- **INSTRUCTIONS FOR THE TASK**: Where the line containing "Analyst: Yes, stickier, by" appears in the entries below, start there and print only that line and every line after it, exactly, through the end, excluding pictures.

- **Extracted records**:
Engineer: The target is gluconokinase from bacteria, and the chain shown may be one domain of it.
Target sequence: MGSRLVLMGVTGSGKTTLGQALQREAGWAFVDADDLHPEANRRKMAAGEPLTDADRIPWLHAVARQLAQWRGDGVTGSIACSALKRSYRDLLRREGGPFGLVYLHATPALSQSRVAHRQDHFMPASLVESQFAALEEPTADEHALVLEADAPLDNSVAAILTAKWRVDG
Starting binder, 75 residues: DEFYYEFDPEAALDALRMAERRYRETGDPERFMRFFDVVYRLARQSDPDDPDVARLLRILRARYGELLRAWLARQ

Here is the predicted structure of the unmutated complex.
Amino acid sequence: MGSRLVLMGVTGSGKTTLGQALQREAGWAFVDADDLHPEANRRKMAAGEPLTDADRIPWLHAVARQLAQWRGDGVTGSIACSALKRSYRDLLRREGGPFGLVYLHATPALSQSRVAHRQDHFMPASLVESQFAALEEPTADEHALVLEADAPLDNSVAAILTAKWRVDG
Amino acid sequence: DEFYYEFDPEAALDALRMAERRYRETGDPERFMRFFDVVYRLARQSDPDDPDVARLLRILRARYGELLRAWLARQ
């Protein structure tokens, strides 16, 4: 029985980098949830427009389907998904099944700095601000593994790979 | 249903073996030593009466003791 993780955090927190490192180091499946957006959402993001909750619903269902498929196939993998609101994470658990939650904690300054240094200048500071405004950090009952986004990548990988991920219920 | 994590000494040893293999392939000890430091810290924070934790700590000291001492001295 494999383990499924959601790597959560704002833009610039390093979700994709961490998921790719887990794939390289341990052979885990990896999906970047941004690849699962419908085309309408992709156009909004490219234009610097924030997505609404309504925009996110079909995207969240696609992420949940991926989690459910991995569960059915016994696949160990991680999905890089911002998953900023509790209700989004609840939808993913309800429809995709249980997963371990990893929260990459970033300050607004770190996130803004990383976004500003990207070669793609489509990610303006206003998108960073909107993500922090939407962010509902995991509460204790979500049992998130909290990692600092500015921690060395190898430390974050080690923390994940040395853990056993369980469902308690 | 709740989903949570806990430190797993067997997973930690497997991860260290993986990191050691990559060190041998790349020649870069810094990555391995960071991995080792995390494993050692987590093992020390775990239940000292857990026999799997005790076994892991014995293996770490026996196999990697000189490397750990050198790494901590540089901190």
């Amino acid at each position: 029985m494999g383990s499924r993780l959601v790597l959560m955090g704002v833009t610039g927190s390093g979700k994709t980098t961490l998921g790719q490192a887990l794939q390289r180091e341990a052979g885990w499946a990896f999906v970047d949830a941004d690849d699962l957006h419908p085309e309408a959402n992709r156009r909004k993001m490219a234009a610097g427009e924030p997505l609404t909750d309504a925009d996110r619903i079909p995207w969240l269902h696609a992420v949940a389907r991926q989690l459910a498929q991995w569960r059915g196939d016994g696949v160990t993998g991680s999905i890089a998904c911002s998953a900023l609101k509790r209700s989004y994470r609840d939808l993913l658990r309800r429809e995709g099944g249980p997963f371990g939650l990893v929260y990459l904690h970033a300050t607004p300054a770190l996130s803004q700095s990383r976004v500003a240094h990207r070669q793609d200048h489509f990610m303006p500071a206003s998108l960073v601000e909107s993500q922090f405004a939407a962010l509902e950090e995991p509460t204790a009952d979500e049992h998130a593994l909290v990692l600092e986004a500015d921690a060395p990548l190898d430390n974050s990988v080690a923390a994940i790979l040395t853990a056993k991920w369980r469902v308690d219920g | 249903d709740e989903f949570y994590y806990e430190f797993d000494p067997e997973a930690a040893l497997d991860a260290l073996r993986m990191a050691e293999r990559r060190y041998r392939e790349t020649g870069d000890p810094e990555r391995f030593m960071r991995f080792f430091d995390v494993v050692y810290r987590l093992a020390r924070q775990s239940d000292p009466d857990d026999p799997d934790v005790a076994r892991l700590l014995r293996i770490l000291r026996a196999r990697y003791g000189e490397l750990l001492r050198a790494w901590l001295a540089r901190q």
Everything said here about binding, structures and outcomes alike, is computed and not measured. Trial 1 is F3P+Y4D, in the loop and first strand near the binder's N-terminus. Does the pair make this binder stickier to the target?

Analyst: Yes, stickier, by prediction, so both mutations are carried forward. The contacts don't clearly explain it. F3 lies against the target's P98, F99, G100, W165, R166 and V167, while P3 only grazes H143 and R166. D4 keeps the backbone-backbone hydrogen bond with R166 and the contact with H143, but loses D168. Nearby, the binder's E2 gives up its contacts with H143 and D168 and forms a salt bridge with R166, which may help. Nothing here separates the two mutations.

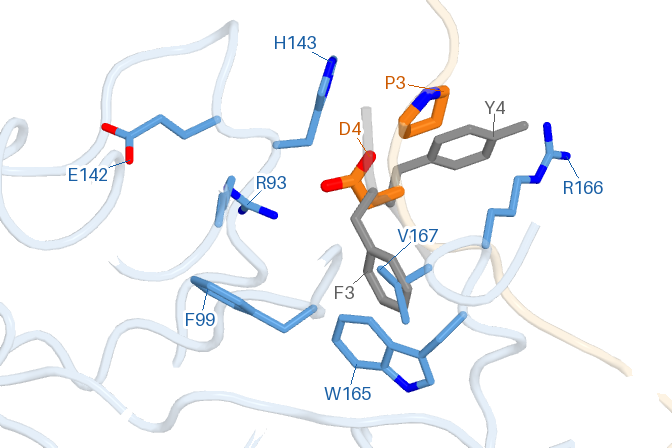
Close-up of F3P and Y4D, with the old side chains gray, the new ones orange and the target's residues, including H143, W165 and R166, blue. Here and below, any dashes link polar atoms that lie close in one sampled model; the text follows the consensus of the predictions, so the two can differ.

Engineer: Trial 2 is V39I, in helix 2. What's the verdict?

- **EXERCISE RESPONSE**:
Analyst: Yes, stickier, by prediction, so both mutations are carried forward. The contacts don't clearly explain it. F3 lies against the target's P98, F99, G100, W165, R166 and V167, while P3 only grazes H143 and R166. D4 keeps the backbone-backbone hydrogen bond with R166 and the contact with H143, but loses D168. Nearby, the binder's E2 gives up its contacts with H143 and D168 and forms a salt bridge with R166, which may help. Nothing here separates the two mutations.

Close-up of F3P and Y4D, with the old side chains gray, the new ones orange and the target's residues, including H143, W165 and R166, blue. Here and below, any dashes link polar atoms that lie close in one sampled model; the text follows the consensus of the predictions, so the two can differ.

Engineer: Trial 2 is V39I, in helix 2. What's the verdict?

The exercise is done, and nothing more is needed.